Look for "Analyst: All structures" in the entries below. Write out that line and all later lines exactly, ending with the final one.

DATA RECORDS:
====================
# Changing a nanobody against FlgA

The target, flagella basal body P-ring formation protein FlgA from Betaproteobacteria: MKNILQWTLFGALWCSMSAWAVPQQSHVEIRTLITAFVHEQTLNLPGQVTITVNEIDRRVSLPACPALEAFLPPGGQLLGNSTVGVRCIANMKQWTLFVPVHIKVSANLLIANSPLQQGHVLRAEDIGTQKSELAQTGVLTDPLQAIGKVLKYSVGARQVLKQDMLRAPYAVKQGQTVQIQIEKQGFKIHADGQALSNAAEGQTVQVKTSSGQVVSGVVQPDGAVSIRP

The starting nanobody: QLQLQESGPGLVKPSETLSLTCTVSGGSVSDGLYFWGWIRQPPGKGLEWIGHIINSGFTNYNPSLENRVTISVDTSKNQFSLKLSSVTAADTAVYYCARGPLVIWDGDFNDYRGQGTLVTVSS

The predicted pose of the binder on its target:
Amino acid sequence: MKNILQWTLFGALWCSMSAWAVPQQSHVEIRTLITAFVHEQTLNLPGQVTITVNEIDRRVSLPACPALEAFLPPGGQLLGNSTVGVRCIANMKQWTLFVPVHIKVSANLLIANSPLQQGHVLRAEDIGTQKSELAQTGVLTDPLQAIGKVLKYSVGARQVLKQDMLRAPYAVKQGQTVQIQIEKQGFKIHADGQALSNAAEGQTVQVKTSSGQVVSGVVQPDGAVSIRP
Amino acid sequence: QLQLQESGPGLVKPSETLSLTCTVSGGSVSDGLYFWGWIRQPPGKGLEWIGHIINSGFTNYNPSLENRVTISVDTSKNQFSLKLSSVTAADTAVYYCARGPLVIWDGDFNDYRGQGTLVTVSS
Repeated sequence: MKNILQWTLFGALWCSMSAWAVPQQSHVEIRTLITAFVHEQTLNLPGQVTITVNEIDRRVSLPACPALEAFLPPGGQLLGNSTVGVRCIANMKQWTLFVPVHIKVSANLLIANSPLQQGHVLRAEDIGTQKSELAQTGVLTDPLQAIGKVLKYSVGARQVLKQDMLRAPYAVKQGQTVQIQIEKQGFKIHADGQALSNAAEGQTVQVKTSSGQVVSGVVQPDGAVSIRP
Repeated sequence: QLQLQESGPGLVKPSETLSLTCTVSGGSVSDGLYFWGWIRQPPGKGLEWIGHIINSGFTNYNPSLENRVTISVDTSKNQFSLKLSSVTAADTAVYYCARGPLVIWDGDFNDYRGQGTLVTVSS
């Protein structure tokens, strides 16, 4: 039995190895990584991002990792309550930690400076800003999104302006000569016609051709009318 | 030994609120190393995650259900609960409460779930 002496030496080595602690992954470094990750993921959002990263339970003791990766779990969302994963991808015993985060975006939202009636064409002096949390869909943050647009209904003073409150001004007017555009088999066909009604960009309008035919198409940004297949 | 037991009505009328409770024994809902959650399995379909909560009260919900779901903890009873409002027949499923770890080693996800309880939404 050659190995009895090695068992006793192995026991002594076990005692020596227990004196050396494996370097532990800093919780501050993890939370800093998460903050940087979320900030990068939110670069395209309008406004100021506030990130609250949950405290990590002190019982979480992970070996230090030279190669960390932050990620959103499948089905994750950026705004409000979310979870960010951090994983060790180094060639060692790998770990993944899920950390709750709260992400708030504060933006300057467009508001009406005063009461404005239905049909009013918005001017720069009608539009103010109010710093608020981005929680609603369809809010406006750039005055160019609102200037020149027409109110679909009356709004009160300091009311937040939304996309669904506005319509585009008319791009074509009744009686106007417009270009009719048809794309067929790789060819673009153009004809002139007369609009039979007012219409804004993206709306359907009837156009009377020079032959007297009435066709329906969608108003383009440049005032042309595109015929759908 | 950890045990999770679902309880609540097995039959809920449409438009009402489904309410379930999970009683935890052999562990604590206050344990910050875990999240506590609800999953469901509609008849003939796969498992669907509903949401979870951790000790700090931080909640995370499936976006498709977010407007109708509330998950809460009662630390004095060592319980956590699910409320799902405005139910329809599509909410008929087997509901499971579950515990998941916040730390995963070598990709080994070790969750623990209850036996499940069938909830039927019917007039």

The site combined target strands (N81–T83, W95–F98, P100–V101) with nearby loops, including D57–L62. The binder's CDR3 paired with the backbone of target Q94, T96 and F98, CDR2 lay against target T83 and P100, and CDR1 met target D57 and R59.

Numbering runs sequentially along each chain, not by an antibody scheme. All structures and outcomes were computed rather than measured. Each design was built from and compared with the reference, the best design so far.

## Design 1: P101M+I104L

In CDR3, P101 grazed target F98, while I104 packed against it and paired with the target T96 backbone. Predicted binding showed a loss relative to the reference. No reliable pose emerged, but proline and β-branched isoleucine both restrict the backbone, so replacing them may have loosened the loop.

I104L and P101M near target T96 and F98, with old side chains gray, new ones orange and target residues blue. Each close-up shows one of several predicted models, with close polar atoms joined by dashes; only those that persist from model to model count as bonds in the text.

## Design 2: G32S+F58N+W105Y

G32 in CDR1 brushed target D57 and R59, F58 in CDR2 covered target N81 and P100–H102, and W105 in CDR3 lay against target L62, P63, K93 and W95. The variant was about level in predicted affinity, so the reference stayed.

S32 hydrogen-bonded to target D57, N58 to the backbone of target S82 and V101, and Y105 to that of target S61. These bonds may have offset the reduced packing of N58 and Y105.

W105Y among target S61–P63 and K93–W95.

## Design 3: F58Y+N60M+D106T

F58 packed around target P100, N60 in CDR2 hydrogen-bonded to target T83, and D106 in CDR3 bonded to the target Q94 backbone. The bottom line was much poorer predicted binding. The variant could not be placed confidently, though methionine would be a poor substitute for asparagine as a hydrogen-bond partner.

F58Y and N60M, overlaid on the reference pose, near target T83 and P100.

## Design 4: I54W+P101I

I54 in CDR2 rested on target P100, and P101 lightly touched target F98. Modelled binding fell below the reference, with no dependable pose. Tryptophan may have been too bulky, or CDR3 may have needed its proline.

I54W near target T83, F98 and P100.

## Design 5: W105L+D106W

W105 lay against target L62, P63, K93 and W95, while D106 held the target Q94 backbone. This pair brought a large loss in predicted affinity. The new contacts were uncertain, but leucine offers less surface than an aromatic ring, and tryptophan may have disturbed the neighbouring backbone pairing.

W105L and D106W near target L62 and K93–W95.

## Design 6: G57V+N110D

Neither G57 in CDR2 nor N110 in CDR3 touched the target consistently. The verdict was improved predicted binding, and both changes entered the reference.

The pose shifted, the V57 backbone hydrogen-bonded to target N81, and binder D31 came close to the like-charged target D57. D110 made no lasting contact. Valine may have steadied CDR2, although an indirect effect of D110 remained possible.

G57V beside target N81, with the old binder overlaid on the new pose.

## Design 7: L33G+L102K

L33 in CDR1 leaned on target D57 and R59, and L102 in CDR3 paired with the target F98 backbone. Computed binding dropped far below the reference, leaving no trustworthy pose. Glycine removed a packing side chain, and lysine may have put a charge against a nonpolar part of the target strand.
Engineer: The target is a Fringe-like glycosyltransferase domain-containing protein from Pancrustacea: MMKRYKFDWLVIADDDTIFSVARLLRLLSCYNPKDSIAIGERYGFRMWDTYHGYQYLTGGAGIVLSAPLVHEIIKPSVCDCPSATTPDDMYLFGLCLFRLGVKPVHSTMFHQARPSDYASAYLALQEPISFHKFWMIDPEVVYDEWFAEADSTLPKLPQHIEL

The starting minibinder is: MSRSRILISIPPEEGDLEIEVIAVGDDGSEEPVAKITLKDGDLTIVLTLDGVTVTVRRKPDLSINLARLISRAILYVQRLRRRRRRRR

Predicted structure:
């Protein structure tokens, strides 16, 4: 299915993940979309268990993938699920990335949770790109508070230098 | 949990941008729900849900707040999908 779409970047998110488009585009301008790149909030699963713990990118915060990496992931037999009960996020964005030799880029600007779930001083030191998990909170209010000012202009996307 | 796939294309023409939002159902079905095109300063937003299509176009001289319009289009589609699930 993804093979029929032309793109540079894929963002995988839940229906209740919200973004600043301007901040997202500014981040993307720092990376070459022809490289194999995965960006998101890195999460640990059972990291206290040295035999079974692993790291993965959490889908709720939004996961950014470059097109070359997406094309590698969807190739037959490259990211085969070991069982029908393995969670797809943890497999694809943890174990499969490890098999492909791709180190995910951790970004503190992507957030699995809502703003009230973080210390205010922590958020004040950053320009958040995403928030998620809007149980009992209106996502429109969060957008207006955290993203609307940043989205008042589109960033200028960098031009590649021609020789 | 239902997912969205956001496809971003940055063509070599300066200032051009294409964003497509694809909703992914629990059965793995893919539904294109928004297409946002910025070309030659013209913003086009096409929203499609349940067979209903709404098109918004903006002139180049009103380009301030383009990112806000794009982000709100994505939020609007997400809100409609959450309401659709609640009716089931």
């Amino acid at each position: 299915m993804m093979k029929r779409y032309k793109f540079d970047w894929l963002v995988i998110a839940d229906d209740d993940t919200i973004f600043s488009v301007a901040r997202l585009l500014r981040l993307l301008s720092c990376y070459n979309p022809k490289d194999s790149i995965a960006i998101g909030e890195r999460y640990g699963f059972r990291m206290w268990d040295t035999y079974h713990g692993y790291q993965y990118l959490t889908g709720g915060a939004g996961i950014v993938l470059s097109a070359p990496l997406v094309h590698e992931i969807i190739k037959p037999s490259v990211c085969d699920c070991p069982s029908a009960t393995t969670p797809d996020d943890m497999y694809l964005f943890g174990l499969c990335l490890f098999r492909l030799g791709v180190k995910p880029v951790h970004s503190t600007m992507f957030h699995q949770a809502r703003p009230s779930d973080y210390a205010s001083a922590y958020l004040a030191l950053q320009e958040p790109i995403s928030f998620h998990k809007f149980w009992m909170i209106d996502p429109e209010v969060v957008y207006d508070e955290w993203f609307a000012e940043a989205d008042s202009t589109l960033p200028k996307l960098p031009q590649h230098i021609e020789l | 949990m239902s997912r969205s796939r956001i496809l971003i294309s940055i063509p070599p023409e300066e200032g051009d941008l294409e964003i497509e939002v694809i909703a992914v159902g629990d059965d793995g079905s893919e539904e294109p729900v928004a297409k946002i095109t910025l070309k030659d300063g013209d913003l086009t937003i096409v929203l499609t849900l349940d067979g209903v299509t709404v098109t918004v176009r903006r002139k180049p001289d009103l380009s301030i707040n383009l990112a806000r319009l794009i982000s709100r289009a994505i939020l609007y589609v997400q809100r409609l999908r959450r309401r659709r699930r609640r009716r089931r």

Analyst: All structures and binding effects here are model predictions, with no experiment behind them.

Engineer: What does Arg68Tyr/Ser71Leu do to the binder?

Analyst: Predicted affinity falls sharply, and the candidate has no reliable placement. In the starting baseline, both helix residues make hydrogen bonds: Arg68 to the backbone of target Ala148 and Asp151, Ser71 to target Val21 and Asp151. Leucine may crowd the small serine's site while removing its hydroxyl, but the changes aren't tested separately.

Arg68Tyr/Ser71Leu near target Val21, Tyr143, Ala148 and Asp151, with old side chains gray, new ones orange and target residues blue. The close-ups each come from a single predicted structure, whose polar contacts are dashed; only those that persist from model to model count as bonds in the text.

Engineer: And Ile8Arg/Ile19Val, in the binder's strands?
====================
ANSWER FOR THE TASK:
Analyst: All structures and binding effects here are model predictions, with no experiment behind them.

Engineer: What does Arg68Tyr/Ser71Leu do to the binder?

Analyst: Predicted affinity falls sharply, and the candidate has no reliable placement. In the starting baseline, both helix residues make hydrogen bonds: Arg68 to the backbone of target Ala148 and Asp151, Ser71 to target Val21 and Asp151. Leucine may crowd the small serine's site while removing its hydroxyl, but the changes aren't tested separately.

Arg68Tyr/Ser71Leu near target Val21, Tyr143, Ala148 and Asp151, with old side chains gray, new ones orange and target residues blue. The close-ups each come from a single predicted structure, whose polar contacts are dashed; only those that persist from model to model count as bonds in the text.

Engineer: And Ile8Arg/Ile19Val, in the binder's strands?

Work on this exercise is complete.